═════ Extracted data ═════
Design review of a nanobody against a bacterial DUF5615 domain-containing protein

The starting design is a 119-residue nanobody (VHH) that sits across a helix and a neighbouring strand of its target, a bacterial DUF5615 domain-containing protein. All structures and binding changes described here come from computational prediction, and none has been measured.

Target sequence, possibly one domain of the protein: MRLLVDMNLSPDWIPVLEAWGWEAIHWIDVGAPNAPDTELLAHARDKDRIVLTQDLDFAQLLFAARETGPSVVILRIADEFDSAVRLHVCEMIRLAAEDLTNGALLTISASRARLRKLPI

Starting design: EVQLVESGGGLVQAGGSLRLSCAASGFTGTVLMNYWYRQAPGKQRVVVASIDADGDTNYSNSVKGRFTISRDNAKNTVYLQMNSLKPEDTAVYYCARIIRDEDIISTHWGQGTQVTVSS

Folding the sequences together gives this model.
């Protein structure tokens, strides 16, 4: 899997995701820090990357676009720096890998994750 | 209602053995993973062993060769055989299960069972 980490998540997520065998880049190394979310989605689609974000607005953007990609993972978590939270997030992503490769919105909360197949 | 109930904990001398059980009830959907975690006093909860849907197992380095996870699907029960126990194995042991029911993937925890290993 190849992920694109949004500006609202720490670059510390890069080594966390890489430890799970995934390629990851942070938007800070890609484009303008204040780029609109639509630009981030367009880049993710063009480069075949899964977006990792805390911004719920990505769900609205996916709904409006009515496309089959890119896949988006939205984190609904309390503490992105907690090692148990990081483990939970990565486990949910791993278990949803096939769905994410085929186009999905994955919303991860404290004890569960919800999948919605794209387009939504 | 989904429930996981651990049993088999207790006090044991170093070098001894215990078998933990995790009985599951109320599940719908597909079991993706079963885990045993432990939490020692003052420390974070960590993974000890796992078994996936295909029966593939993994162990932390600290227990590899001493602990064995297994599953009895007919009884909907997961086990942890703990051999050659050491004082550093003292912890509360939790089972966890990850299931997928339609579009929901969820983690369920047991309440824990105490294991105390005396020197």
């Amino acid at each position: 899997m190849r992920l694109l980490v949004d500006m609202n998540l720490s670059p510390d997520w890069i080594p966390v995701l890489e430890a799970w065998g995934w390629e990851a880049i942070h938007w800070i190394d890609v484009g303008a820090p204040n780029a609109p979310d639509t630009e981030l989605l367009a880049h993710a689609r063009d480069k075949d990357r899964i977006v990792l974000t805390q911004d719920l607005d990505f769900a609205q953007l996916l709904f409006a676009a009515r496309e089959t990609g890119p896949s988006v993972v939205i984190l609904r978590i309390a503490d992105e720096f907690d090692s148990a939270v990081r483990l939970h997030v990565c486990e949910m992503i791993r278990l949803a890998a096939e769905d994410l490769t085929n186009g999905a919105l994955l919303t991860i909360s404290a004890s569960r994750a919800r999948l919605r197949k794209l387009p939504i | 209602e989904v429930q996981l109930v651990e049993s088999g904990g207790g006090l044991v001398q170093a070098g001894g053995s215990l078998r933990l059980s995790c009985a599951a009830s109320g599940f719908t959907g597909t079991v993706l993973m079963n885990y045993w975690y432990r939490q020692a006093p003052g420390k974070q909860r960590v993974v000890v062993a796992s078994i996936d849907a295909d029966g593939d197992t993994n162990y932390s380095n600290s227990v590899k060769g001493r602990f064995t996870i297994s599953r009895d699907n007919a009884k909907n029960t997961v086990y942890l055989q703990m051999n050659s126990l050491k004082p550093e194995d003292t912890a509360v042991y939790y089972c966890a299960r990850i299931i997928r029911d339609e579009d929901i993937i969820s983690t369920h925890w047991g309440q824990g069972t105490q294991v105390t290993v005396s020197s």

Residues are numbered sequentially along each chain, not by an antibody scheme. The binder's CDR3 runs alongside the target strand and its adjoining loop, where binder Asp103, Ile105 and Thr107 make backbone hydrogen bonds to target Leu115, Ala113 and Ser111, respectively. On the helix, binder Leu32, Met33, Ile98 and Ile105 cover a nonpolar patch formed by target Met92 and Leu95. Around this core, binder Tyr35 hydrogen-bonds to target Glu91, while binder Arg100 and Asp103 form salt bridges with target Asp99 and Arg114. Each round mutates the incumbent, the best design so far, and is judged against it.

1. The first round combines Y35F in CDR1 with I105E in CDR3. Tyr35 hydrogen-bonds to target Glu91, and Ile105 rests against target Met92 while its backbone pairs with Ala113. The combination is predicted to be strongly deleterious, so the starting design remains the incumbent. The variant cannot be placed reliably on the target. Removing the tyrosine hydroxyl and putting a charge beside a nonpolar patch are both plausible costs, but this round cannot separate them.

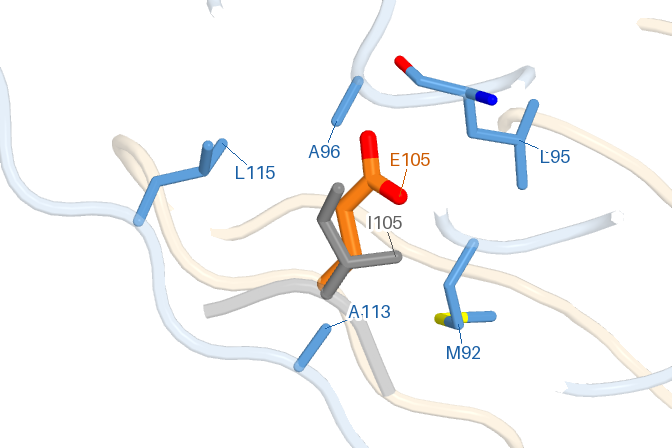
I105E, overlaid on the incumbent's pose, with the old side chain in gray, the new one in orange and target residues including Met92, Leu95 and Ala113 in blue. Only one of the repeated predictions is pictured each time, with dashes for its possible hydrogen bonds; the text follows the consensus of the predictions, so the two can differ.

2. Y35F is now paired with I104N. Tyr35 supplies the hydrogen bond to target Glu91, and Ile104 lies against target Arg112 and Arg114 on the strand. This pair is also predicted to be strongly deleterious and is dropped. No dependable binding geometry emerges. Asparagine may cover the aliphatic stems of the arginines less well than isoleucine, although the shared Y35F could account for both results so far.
═════
* **Your task**: The records above are to be quoted exactly, with all pictures left out.

* **Response area**:
Design review of a nanobody against a bacterial DUF5615 domain-containing protein

The starting design is a 119-residue nanobody (VHH) that sits across a helix and a neighbouring strand of its target, a bacterial DUF5615 domain-containing protein. All structures and binding changes described here come from computational prediction, and none has been measured.

Target sequence, possibly one domain of the protein: MRLLVDMNLSPDWIPVLEAWGWEAIHWIDVGAPNAPDTELLAHARDKDRIVLTQDLDFAQLLFAARETGPSVVILRIADEFDSAVRLHVCEMIRLAAEDLTNGALLTISASRARLRKLPI

Starting design: EVQLVESGGGLVQAGGSLRLSCAASGFTGTVLMNYWYRQAPGKQRVVVASIDADGDTNYSNSVKGRFTISRDNAKNTVYLQMNSLKPEDTAVYYCARIIRDEDIISTHWGQGTQVTVSS

Folding the sequences together gives this model.
């Protein structure tokens, strides 16, 4: 899997995701820090990357676009720096890998994750 | 209602053995993973062993060769055989299960069972 980490998540997520065998880049190394979310989605689609974000607005953007990609993972978590939270997030992503490769919105909360197949 | 109930904990001398059980009830959907975690006093909860849907197992380095996870699907029960126990194995042991029911993937925890290993 190849992920694109949004500006609202720490670059510390890069080594966390890489430890799970995934390629990851942070938007800070890609484009303008204040780029609109639509630009981030367009880049993710063009480069075949899964977006990792805390911004719920990505769900609205996916709904409006009515496309089959890119896949988006939205984190609904309390503490992105907690090692148990990081483990939970990565486990949910791993278990949803096939769905994410085929186009999905994955919303991860404290004890569960919800999948919605794209387009939504 | 989904429930996981651990049993088999207790006090044991170093070098001894215990078998933990995790009985599951109320599940719908597909079991993706079963885990045993432990939490020692003052420390974070960590993974000890796992078994996936295909029966593939993994162990932390600290227990590899001493602990064995297994599953009895007919009884909907997961086990942890703990051999050659050491004082550093003292912890509360939790089972966890990850299931997928339609579009929901969820983690369920047991309440824990105490294991105390005396020197």
């Amino acid at each position: 899997m190849r992920l694109l980490v949004d500006m609202n998540l720490s670059p510390d997520w890069i080594p966390v995701l890489e430890a799970w065998g995934w390629e990851a880049i942070h938007w800070i190394d890609v484009g303008a820090p204040n780029a609109p979310d639509t630009e981030l989605l367009a880049h993710a689609r063009d480069k075949d990357r899964i977006v990792l974000t805390q911004d719920l607005d990505f769900a609205q953007l996916l709904f409006a676009a009515r496309e089959t990609g890119p896949s988006v993972v939205i984190l609904r978590i309390a503490d992105e720096f907690d090692s148990a939270v990081r483990l939970h997030v990565c486990e949910m992503i791993r278990l949803a890998a096939e769905d994410l490769t085929n186009g999905a919105l994955l919303t991860i909360s404290a004890s569960r994750a919800r999948l919605r197949k794209l387009p939504i | 209602e989904v429930q996981l109930v651990e049993s088999g904990g207790g006090l044991v001398q170093a070098g001894g053995s215990l078998r933990l059980s995790c009985a599951a009830s109320g599940f719908t959907g597909t079991v993706l993973m079963n885990y045993w975690y432990r939490q020692a006093p003052g420390k974070q909860r960590v993974v000890v062993a796992s078994i996936d849907a295909d029966g593939d197992t993994n162990y932390s380095n600290s227990v590899k060769g001493r602990f064995t996870i297994s599953r009895d699907n007919a009884k909907n029960t997961v086990y942890l055989q703990m051999n050659s126990l050491k004082p550093e194995d003292t912890a509360v042991y939790y089972c966890a299960r990850i299931i997928r029911d339609e579009d929901i993937i969820s983690t369920h925890w047991g309440q824990g069972t105490q294991v105390t290993v005396s020197s």

Residues are numbered sequentially along each chain, not by an antibody scheme. The binder's CDR3 runs alongside the target strand and its adjoining loop, where binder Asp103, Ile105 and Thr107 make backbone hydrogen bonds to target Leu115, Ala113 and Ser111, respectively. On the helix, binder Leu32, Met33, Ile98 and Ile105 cover a nonpolar patch formed by target Met92 and Leu95. Around this core, binder Tyr35 hydrogen-bonds to target Glu91, while binder Arg100 and Asp103 form salt bridges with target Asp99 and Arg114. Each round mutates the incumbent, the best design so far, and is judged against it.

1. The first round combines Y35F in CDR1 with I105E in CDR3. Tyr35 hydrogen-bonds to target Glu91, and Ile105 rests against target Met92 while its backbone pairs with Ala113. The combination is predicted to be strongly deleterious, so the starting design remains the incumbent. The variant cannot be placed reliably on the target. Removing the tyrosine hydroxyl and putting a charge beside a nonpolar patch are both plausible costs, but this round cannot separate them.

I105E, overlaid on the incumbent's pose, with the old side chain in gray, the new one in orange and target residues including Met92, Leu95 and Ala113 in blue. Only one of the repeated predictions is pictured each time, with dashes for its possible hydrogen bonds; the text follows the consensus of the predictions, so the two can differ.

2. Y35F is now paired with I104N. Tyr35 supplies the hydrogen bond to target Glu91, and Ile104 lies against target Arg112 and Arg114 on the strand. This pair is also predicted to be strongly deleterious and is dropped. No dependable binding geometry emerges. Asparagine may cover the aliphatic stems of the arginines less well than isoleucine, although the shared Y35F could account for both results so far.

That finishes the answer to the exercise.